Supplied records:
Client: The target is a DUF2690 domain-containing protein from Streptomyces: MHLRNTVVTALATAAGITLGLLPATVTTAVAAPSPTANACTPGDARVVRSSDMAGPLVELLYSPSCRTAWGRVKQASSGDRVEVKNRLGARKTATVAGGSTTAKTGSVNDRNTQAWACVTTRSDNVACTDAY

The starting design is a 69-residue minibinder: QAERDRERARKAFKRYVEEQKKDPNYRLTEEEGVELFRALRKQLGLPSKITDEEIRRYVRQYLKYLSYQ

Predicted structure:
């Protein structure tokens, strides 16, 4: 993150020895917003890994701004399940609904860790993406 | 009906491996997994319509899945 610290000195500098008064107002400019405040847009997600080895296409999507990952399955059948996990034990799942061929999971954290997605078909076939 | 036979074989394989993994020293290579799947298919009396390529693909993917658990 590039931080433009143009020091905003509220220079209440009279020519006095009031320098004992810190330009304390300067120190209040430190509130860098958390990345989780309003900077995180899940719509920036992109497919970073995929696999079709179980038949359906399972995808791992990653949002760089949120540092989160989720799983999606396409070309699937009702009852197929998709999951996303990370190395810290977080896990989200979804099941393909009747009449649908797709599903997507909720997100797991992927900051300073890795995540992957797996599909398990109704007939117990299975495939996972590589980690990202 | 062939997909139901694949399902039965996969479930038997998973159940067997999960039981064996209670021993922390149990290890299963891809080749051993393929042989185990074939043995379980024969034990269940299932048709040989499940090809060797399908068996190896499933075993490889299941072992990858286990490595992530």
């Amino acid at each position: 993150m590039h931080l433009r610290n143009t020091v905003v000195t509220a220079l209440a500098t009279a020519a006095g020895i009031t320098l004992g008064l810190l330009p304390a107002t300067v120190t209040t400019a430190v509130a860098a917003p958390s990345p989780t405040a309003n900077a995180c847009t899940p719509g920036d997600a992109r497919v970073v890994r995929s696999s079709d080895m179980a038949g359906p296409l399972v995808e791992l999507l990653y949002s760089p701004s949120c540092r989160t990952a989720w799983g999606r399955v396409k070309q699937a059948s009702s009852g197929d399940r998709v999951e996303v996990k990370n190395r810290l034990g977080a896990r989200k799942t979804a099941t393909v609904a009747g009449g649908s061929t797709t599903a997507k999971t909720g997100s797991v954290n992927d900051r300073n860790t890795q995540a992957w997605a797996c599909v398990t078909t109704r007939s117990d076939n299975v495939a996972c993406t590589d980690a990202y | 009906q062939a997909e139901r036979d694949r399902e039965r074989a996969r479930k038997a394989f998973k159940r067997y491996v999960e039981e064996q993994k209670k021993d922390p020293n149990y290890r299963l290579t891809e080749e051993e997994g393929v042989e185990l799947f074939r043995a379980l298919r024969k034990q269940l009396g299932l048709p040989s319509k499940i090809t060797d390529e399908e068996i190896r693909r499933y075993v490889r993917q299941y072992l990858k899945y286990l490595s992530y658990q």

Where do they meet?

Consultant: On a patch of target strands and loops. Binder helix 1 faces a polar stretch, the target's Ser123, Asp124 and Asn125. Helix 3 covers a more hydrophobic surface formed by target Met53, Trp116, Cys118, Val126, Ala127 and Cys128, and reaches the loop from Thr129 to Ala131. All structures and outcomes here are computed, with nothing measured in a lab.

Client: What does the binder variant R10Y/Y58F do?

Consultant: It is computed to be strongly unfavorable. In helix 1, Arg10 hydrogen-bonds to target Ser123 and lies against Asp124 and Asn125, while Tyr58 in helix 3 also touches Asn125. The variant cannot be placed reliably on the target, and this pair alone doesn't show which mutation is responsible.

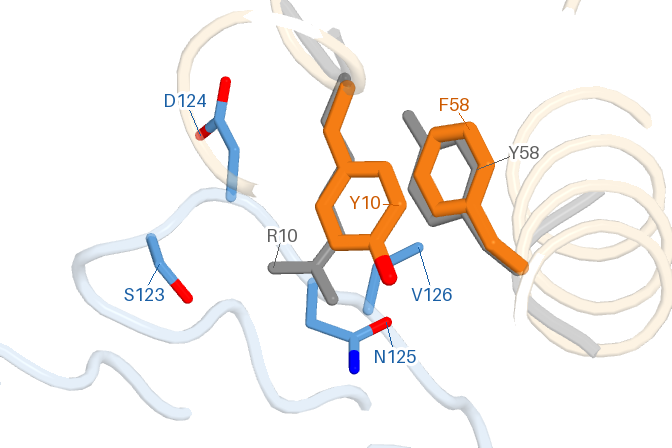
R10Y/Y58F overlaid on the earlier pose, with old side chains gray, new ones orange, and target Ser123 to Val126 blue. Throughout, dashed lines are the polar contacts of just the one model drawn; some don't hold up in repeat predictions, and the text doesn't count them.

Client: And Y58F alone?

Task details:
Find the line that contains "R10Y/Y58F overlaid on" in the data above. Reproduce it and every later line exactly, through the last one.

Reply to the task:
R10Y/Y58F overlaid on the earlier pose, with old side chains gray, new ones orange, and target Ser123 to Val126 blue. Throughout, dashed lines are the polar contacts of just the one model drawn; some don't hold up in repeat predictions, and the text doesn't count them.

Client: And Y58F alone?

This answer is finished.